New building on Cedar Hills Boulevard triples available space in anticipation of 50 percent more patients; grand-opening ceremonies scheduled Aug. 10 and 11

TIMES PHOTO: PETER WONG - Virginia Garcia Memorial Foundation opens a larger wellness clinic at Cedar Hills Crossing in Beaverton. Opening ceremonies are scheduled Aug. 10-11.Cornelius-based Virginia Garcia Memorial Foundation has opened a new primary clinic in Beaverton.

The new 36,000-square-foot clinic at 2725 S.W. Cedar Hills Blvd. began operation on Monday, July 23. The clinic is is three times the size of an old Virginia Garcia clinic to the south. It will enable the staff to see 50 percent more patients than the 12,000 now served annually.

Normal hours are 8 a.m. to 7 p.m. Monday through Friday.

Grand-opening celebrations are scheduled Aug. 10 and 11.

U.S. Rep. Suzanne Bonamici, D-Ore., will be the keynote speaker at the Aug. 10 ceremony.
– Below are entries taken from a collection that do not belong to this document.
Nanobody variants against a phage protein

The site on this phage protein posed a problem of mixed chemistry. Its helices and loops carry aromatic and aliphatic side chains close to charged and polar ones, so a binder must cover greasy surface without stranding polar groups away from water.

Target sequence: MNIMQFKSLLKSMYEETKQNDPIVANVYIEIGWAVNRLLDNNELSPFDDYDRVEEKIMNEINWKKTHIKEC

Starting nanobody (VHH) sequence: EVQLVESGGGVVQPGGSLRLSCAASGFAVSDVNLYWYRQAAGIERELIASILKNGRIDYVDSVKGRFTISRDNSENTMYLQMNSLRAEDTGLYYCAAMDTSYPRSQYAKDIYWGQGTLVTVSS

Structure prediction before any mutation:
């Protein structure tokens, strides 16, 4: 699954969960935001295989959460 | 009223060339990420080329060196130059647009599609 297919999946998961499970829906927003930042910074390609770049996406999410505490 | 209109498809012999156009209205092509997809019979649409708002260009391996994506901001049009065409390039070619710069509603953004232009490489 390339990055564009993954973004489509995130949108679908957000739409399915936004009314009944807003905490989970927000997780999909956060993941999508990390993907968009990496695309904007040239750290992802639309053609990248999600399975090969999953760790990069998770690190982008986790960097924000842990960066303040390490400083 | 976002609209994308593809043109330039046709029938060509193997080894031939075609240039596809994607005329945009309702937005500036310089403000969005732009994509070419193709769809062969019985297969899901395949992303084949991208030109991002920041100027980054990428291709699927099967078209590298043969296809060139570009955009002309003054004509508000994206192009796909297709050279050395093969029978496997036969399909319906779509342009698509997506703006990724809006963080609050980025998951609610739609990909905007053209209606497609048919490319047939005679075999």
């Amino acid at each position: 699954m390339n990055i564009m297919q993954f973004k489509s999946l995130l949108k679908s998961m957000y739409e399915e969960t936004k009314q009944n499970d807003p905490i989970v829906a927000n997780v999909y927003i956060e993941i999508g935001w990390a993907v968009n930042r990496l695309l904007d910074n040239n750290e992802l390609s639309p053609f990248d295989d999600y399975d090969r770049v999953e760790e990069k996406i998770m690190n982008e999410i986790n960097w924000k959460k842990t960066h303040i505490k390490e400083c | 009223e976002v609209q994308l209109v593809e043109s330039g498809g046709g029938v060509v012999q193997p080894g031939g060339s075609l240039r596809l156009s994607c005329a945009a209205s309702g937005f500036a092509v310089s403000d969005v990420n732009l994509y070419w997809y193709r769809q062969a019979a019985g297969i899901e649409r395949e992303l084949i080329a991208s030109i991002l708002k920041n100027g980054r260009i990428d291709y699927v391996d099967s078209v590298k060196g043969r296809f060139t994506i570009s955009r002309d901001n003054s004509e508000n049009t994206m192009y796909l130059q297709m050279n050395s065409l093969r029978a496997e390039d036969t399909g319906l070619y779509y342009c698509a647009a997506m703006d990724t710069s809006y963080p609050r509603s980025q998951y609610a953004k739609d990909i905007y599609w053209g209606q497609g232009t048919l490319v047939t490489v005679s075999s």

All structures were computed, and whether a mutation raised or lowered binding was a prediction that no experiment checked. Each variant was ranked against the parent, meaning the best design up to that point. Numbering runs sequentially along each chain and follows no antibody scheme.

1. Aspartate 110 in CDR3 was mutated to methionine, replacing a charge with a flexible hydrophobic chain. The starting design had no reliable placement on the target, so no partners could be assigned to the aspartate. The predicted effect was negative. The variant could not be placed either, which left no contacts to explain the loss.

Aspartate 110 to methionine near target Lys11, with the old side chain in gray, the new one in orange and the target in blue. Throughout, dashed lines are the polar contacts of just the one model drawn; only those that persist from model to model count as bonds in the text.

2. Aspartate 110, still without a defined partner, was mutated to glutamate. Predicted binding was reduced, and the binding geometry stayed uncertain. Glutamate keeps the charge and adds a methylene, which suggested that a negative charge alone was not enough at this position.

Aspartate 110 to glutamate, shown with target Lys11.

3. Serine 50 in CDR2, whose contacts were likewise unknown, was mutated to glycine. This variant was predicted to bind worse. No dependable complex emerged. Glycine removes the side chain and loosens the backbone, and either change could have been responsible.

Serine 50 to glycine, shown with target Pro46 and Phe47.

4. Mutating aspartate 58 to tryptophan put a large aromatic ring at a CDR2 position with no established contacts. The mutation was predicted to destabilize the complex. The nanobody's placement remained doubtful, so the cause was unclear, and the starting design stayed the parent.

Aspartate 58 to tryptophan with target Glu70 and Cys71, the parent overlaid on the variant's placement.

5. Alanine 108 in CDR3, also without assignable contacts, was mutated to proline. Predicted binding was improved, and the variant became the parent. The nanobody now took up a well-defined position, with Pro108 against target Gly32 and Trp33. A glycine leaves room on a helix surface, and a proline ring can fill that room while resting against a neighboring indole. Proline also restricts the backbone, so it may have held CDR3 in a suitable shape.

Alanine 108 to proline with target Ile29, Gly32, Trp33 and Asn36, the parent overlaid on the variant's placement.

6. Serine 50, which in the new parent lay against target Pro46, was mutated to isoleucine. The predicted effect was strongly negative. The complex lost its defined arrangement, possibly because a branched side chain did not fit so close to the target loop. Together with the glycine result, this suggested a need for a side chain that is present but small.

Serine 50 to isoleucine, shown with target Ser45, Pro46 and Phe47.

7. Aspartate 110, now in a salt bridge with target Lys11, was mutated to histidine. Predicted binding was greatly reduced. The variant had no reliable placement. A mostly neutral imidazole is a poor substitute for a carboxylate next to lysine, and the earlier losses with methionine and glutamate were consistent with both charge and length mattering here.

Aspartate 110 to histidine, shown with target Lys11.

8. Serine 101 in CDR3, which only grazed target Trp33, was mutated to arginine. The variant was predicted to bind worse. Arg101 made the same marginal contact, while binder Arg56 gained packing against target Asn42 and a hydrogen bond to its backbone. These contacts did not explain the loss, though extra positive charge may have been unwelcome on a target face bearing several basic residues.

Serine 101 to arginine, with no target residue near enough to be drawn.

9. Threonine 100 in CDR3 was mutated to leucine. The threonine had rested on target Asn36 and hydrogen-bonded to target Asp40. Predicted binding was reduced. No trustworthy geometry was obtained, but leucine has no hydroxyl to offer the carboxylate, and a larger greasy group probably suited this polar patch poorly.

The foundation plans a CAREnival open to the public from noon to 4 p.m. Aug. 11. Dental sealants, free immunizations and sports physicals will be offered — they are on a first-come, first-served basis — and the Lions Club will sponsor vision tests. The event will offer other health screenings, such as blood pressure checks.
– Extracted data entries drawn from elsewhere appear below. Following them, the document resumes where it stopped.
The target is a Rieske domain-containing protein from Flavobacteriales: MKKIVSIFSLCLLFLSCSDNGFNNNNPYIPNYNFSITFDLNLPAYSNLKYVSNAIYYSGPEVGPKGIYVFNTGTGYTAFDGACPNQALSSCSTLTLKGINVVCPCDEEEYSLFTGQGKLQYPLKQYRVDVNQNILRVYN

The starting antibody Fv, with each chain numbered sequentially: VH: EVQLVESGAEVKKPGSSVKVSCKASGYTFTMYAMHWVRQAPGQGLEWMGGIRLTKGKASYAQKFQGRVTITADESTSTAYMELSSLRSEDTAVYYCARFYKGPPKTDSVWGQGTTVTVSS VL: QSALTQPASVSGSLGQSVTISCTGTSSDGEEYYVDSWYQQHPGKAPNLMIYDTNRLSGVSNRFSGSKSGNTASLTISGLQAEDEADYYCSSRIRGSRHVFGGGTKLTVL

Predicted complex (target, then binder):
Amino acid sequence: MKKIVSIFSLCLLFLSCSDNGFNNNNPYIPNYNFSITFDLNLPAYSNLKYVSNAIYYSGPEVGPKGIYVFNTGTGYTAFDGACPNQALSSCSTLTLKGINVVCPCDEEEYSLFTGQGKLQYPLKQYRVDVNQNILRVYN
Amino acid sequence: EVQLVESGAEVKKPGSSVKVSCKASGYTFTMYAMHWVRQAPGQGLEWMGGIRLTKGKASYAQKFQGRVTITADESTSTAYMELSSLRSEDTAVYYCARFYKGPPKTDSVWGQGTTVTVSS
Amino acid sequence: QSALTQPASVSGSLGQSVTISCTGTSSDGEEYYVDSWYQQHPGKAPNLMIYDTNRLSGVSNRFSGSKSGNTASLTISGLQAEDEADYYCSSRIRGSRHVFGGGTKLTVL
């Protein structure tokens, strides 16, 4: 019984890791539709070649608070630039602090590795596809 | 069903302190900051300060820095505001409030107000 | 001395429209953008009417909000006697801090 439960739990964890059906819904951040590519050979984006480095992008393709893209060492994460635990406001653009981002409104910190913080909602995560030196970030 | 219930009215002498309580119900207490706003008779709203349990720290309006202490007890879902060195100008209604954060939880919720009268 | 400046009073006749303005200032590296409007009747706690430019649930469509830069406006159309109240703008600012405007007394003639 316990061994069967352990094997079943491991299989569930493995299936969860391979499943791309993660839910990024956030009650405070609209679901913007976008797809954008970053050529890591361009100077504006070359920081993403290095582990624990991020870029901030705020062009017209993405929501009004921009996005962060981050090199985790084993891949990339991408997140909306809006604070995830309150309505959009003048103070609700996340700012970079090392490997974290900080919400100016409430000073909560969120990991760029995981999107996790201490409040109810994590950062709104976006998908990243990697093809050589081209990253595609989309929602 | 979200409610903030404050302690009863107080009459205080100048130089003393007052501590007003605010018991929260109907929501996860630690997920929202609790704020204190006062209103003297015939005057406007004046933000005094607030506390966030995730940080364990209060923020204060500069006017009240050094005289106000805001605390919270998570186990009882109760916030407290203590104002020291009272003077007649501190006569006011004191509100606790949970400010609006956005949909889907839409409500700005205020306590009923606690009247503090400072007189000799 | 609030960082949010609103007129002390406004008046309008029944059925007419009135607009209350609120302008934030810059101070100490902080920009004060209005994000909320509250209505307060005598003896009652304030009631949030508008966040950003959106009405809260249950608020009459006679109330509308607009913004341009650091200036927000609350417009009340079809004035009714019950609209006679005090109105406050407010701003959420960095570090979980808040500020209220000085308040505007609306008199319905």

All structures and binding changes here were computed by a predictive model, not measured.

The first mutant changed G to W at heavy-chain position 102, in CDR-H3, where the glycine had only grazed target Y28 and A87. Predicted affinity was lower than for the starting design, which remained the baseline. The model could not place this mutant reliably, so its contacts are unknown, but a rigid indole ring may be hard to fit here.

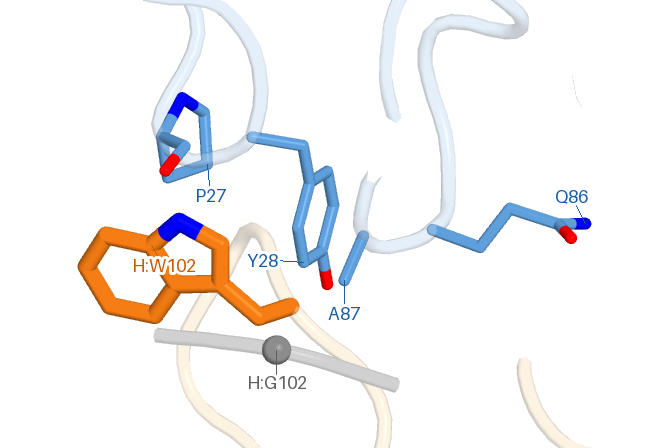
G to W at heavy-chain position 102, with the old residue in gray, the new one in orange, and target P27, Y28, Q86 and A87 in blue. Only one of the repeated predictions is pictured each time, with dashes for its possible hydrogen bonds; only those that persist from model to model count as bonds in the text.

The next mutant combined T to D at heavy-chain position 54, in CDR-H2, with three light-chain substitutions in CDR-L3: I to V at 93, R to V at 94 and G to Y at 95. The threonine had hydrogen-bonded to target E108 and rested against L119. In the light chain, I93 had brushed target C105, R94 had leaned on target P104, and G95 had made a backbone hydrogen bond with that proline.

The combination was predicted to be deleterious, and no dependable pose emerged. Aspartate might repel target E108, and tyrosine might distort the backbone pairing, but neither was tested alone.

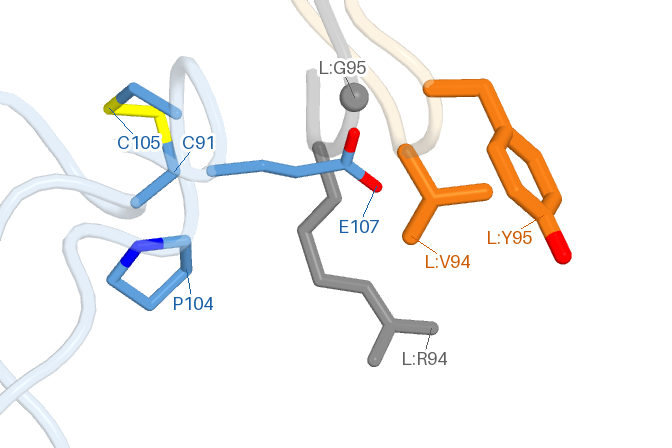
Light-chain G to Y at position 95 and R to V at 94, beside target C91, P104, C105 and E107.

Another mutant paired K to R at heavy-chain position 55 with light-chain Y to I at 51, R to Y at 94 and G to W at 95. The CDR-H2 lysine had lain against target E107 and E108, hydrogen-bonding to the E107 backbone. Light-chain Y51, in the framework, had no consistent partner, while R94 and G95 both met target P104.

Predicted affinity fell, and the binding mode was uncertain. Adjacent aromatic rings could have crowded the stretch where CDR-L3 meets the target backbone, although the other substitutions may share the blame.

There will be a balloon artist, face painting, live entertainment and music. Tualatin Hills Park and Recreation District will bring its RecMobile and Bouncy House.

NW Natural and Reser's Fine Foods will offer hot dogs.

Ground was broken for the building on Nov. 14, 2016.

For Serena Cruz, the foundation's executive director, the new clinic will be a big change from what the staff has been used to. When the old clinic opened in 2004, it served 3,000 patients.

"If I could do cartwheels, I would have done cartwheels in that (new) space," said Cruz, a former Multnomah County commissioner.

"It's almost too big. After being squashed for so long, I think it's going to take them a little time to realize they can breathe. People who have been functioning in the dark with little elbow room now have light."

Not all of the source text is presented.